2010年12月20日

◆受刑者に対する選挙権の制限

川原俊明

民主主義国家では、国民の多数意思を反映して国が運営されます。そのためには、国民が、それぞれ1票の平等な投票権を持つことが前提となっています。

最近の高等裁判所で、5倍もの格差ある選挙区での投票は、無効とされた例がありました。
考えてみれば、人それぞれに選挙権があるものの、他人に比べて半分以下の値打ちのない投票権は、その人の人格を半分しか見ない、と言うことと同じです。ましてや、5倍格差は、その投票権者の人格が5分の1、としか評価されていないことと同じです。この事態、明らかに憲法違反です。

もちろん、国の行政の区割りにおいて、完全平等の区割りは困難でしょう。
しかし、選挙区割りを平等に扱う、という配慮は、行政として可能な限り実現すべきです。
 選挙権について、さらに問題があります。

受刑者の選挙権制限です。公職選挙法では、次のようになっています。

第11条 次に掲げる者は、選挙権及び被選挙権を有しない。
1.成年被後見人
2.禁錮以上の刑に処せられその執行を終るまでの者
3.禁錮以上の刑に処せられその執行を受けることがなくなるまでの者(刑の執行猶予中の者を除く。)

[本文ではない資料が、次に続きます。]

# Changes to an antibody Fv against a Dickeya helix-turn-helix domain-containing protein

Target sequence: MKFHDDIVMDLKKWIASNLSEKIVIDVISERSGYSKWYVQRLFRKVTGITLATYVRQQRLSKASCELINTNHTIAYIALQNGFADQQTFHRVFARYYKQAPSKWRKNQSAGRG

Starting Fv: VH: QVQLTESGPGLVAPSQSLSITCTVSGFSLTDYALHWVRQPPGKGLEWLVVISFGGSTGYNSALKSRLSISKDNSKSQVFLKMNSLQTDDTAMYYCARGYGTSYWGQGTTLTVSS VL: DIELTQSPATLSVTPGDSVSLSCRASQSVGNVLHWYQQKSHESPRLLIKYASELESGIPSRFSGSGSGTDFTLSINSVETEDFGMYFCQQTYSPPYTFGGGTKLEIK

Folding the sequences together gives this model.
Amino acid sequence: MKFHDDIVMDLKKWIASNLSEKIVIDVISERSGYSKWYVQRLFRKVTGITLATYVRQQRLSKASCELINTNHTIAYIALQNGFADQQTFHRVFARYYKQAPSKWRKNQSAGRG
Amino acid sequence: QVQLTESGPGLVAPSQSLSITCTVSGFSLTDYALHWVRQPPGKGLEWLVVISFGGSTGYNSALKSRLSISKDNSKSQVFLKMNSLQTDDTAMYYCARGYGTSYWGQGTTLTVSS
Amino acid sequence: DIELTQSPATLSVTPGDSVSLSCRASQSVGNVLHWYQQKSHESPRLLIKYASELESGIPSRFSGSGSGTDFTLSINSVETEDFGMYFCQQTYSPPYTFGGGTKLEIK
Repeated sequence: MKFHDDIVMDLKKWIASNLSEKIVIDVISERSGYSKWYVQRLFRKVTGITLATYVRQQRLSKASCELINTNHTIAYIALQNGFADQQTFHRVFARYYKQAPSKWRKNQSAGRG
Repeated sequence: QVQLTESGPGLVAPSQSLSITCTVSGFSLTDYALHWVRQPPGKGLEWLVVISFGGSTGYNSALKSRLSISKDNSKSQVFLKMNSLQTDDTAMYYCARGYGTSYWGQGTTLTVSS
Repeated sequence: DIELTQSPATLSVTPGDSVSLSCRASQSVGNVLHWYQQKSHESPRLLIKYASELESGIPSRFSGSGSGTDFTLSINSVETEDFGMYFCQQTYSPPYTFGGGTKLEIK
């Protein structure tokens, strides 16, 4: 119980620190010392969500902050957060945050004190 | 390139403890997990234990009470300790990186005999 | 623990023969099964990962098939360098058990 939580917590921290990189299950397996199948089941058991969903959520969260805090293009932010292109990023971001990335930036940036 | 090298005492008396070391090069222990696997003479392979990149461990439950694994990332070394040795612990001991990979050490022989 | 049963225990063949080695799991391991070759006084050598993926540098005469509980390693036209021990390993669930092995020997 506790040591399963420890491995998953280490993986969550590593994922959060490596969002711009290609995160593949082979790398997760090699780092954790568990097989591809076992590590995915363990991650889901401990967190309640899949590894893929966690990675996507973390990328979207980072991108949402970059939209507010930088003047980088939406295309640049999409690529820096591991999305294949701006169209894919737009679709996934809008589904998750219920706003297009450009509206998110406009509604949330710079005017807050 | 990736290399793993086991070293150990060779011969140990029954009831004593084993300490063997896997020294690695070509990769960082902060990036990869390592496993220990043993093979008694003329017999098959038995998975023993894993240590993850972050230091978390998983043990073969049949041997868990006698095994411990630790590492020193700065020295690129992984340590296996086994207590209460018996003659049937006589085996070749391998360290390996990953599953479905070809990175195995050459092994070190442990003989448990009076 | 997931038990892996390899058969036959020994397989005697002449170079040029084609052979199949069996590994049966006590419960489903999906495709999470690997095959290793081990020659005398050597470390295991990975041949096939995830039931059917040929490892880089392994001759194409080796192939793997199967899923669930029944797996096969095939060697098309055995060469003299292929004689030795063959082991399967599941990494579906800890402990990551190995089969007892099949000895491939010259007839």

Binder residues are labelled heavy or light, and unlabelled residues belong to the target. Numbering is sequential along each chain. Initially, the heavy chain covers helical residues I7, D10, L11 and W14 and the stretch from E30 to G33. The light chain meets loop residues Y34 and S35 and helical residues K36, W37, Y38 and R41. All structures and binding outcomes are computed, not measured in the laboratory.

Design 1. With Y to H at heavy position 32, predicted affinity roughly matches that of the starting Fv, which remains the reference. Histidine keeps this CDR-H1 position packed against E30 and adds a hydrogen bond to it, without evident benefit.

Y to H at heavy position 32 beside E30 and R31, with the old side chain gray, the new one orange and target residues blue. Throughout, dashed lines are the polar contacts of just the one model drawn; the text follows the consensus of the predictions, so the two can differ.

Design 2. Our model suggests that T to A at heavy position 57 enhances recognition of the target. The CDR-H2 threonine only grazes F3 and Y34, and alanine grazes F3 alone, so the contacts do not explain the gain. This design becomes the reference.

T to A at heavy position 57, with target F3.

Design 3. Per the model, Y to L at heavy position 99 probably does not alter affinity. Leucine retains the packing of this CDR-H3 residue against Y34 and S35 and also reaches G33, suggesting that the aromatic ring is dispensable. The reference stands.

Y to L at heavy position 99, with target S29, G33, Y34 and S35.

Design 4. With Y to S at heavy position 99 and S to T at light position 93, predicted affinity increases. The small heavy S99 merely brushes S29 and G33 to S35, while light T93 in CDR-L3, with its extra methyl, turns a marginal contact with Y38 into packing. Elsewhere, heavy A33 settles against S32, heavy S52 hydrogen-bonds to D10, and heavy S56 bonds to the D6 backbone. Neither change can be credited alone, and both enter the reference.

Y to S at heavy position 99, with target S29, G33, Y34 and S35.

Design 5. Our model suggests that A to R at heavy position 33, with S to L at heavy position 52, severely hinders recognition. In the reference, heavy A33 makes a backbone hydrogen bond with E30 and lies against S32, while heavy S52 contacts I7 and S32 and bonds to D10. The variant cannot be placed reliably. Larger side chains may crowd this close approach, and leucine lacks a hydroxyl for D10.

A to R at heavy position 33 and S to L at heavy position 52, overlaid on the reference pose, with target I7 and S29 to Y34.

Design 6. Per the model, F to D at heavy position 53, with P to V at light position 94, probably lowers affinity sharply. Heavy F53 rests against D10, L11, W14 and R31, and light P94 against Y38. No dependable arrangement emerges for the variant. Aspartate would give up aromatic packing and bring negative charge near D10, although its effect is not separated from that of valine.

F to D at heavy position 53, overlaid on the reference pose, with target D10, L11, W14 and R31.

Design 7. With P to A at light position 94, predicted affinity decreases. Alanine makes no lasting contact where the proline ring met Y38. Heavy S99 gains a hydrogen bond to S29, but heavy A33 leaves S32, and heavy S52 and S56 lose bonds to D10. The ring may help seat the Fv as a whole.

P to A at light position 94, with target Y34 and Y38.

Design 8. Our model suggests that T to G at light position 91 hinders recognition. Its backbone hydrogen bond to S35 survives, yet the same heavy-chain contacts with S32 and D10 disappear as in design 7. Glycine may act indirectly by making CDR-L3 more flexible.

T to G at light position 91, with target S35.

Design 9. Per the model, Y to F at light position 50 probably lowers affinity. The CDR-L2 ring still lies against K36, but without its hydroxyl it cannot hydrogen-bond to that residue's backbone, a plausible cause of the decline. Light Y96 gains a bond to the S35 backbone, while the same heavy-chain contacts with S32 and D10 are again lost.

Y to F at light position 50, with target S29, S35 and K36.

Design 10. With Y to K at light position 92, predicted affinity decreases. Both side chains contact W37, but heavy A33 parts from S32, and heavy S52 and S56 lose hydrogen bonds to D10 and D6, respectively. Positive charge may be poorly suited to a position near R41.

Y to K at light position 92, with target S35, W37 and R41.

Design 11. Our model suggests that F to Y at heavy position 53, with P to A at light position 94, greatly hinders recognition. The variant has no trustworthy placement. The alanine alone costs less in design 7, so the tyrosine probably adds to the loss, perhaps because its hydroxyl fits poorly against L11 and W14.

4.公職にある間に犯した刑法(明治40年法律第45号)第197条から第197条の4までの罪 又は公職にある者等のあっせん行為による利得等の処罰に関する法律(平成12年法律第130号)第1条の罪により刑に処せられ、その執行を終わり若しくはその執行の免除を受けた者でその執行を終わり若しくはその執行の免除を受けた日から5年を経過しないもの又はその刑の執行猶予中の者

5.法律で定めるところにより行われる選挙、投票及び国民審査に関する犯罪により禁錮以上の刑に処せられその刑の執行猶予中の者

受刑者が、犯罪者として処罰されるのは当然ですが、必要以上の権利侵害は不要でしよう。窃盗犯が、服役中に選挙権を行使して、何が悪いのでしょうか。

今までの法律は、余りにも形式的すぎます。

犯罪者が、犯した罪の範囲で断罪されるべきは当然です。しかし、全人格の否定は、憲法違反となります。